Daily Times (Primos, PA)

Hall of Fame manager who led Cardinals to 3 pennants dies

- By Hillel Italie

NEW YORK » Whitey Herzog, the gruff and ingenious Hall of Fame manager who guided the St. Louis Cardinals to three pennants and a World Series title in the 1980s and perfected an intricate, nail-biting strategy known aS “Whiteyball,” has died. He was 92.

Cardinals spokesman Brian Bartow said Tuesday the team had been informed of his death by Herzog’s family. The team did not immediatel­y have additional details about Herzog, who had been at Busch Stadium on April 4 for the Cardinals’ home opener.

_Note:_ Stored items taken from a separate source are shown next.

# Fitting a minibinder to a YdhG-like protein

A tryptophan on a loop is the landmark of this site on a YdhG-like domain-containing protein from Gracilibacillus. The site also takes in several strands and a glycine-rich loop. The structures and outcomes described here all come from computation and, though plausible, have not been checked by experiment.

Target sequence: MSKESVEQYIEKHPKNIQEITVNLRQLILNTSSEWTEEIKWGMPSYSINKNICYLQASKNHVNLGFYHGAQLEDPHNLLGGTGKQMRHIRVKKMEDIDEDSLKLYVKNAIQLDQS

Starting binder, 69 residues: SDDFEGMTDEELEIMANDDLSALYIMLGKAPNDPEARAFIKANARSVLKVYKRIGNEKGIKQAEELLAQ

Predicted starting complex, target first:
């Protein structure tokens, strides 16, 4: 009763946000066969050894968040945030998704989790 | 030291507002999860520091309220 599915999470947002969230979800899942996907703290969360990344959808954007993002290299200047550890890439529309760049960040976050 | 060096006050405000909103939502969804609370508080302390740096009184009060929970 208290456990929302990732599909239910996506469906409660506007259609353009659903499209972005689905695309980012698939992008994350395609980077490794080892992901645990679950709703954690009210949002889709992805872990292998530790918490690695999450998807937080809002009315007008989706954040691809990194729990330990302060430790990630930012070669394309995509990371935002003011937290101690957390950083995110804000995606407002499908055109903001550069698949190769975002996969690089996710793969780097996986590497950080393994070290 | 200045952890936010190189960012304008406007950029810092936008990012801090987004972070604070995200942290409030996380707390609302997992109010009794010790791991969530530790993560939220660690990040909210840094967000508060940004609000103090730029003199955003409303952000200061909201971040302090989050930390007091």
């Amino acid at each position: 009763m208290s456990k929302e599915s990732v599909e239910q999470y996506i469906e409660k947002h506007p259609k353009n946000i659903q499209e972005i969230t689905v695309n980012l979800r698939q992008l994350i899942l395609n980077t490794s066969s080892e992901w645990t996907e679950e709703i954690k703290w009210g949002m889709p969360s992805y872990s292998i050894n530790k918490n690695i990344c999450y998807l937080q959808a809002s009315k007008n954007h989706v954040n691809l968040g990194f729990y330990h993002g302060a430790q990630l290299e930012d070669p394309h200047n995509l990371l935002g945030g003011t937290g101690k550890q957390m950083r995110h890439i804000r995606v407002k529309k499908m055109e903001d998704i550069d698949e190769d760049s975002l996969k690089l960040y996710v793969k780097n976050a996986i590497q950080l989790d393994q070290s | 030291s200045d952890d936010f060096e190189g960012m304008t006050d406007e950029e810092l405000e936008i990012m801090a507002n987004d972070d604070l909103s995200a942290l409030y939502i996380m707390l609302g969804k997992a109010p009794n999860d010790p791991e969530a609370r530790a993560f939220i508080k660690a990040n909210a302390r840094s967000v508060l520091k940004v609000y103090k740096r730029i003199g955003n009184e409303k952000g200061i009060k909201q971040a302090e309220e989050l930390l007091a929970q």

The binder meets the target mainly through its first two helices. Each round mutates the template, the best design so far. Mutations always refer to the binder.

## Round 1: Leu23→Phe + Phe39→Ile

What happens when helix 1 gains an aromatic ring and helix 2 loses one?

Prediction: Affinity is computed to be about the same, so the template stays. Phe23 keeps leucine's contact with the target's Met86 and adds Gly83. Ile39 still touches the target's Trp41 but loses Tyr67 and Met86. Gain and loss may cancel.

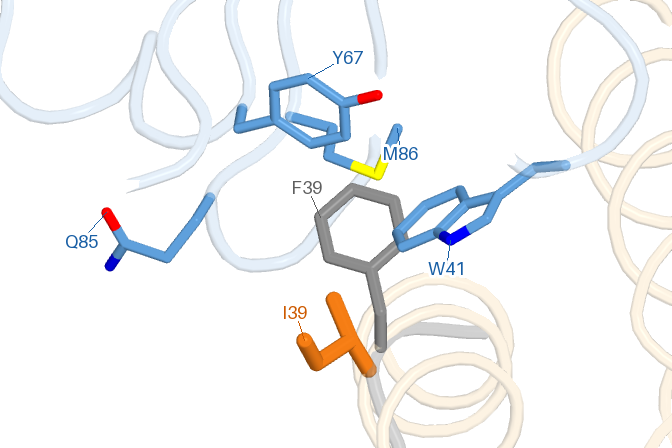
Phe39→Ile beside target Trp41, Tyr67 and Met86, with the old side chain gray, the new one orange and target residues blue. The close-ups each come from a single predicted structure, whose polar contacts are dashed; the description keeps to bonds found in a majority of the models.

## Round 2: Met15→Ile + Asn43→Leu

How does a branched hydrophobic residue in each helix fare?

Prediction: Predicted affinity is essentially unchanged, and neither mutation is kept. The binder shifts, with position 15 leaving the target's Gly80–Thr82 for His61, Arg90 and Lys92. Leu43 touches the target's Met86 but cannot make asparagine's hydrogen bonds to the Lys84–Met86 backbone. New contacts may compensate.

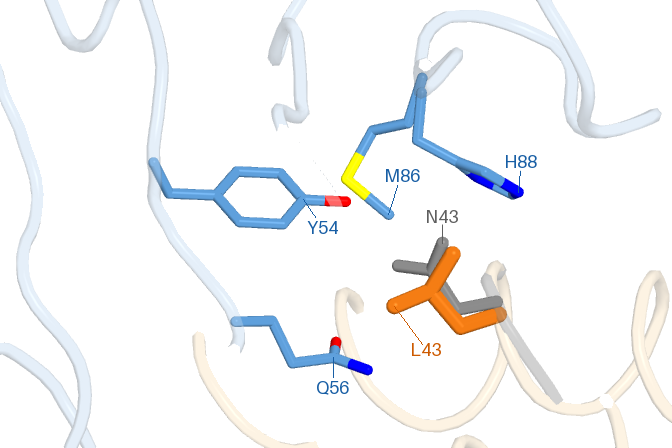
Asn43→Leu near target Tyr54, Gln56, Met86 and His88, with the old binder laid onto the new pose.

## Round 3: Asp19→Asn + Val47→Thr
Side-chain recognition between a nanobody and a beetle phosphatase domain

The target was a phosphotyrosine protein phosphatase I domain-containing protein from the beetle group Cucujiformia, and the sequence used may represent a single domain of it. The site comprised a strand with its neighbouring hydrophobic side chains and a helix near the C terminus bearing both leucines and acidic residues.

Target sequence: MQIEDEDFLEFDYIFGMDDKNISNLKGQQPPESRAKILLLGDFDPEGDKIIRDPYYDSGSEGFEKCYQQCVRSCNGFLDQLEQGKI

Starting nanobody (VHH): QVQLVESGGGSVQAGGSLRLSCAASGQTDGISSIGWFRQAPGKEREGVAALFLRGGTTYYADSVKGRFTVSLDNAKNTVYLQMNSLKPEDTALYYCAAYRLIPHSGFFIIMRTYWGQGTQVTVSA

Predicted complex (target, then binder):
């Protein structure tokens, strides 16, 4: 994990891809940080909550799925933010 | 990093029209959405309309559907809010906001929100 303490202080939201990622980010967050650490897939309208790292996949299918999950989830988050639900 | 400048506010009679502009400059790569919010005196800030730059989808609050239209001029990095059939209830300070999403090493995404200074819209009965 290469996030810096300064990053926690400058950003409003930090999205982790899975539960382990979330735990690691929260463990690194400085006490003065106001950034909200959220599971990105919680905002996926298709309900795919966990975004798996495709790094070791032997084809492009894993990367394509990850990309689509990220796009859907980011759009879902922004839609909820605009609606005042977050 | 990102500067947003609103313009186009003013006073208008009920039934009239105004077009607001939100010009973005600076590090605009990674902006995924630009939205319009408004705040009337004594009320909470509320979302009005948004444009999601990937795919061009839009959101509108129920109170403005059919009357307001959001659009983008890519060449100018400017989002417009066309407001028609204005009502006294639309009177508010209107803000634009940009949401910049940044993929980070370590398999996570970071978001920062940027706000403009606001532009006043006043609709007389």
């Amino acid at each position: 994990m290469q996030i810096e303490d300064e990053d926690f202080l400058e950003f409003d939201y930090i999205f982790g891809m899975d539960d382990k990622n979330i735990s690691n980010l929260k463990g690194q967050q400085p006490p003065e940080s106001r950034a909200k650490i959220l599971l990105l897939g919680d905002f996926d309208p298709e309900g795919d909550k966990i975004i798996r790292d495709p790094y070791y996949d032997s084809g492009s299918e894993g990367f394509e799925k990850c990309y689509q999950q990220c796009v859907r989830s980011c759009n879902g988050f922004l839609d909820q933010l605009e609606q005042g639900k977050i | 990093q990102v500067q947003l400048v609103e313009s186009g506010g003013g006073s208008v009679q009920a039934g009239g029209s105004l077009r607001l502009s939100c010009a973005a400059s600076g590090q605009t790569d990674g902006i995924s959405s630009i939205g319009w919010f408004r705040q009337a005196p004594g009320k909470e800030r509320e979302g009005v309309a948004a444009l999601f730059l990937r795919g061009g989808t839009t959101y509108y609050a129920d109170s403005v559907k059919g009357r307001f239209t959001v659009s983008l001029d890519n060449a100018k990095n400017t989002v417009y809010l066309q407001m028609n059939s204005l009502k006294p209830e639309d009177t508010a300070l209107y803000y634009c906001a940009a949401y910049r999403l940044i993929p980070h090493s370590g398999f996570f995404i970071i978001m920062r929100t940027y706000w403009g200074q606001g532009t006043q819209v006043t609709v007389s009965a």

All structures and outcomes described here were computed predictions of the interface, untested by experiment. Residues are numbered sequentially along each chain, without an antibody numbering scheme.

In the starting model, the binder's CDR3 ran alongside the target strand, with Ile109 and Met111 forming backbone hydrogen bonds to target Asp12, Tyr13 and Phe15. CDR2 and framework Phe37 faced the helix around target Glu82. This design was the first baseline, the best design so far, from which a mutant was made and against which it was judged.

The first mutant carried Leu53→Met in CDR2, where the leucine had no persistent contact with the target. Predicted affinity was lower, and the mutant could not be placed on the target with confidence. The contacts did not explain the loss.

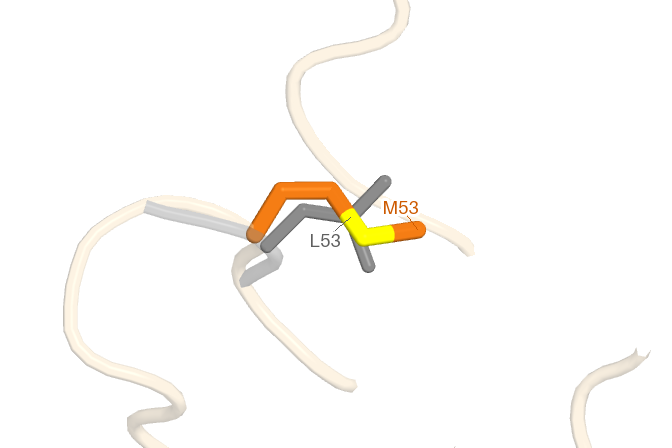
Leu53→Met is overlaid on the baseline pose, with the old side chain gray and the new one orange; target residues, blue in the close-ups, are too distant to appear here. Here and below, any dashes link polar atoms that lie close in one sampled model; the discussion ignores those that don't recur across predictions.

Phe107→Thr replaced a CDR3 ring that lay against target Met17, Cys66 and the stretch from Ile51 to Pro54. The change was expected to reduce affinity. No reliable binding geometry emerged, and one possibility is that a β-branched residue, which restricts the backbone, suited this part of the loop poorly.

“Whitey Herzog devoted his lifetime to the game he loved, excelling as a leader on and off the field,” Jane Forbes Clark, chair of the Hall of Fame’s board of directors, said in a statement. “Whitey always brought the best out of every player he managed with a forthright style that won him respect throughout the game.”

A crew-cut, pot-bellied tobacco chewer who had no patience for the “buddybuddy” school of management, Herzog joined the Cardinals in 1980 and helped end the team’s decade-plus pennant drought by adapting it to the artificial surface and distant fences of Busch Memorial Stadium.

“They (the media) seemed to think there was something wrong with the way we played baseball, with speed and defense and linedrive hitters,” Herzog wrote in his memoir “White Rat: A Life in Baseball,” published in 1987. “They called it ‘Whiteyball’ and said it couldn’t last.”

Under Herzog, the Cards won pennants in 1982, 1985 and 1987, and the World Series in 1982, when they edged the Milwaukee Brewers in seven games.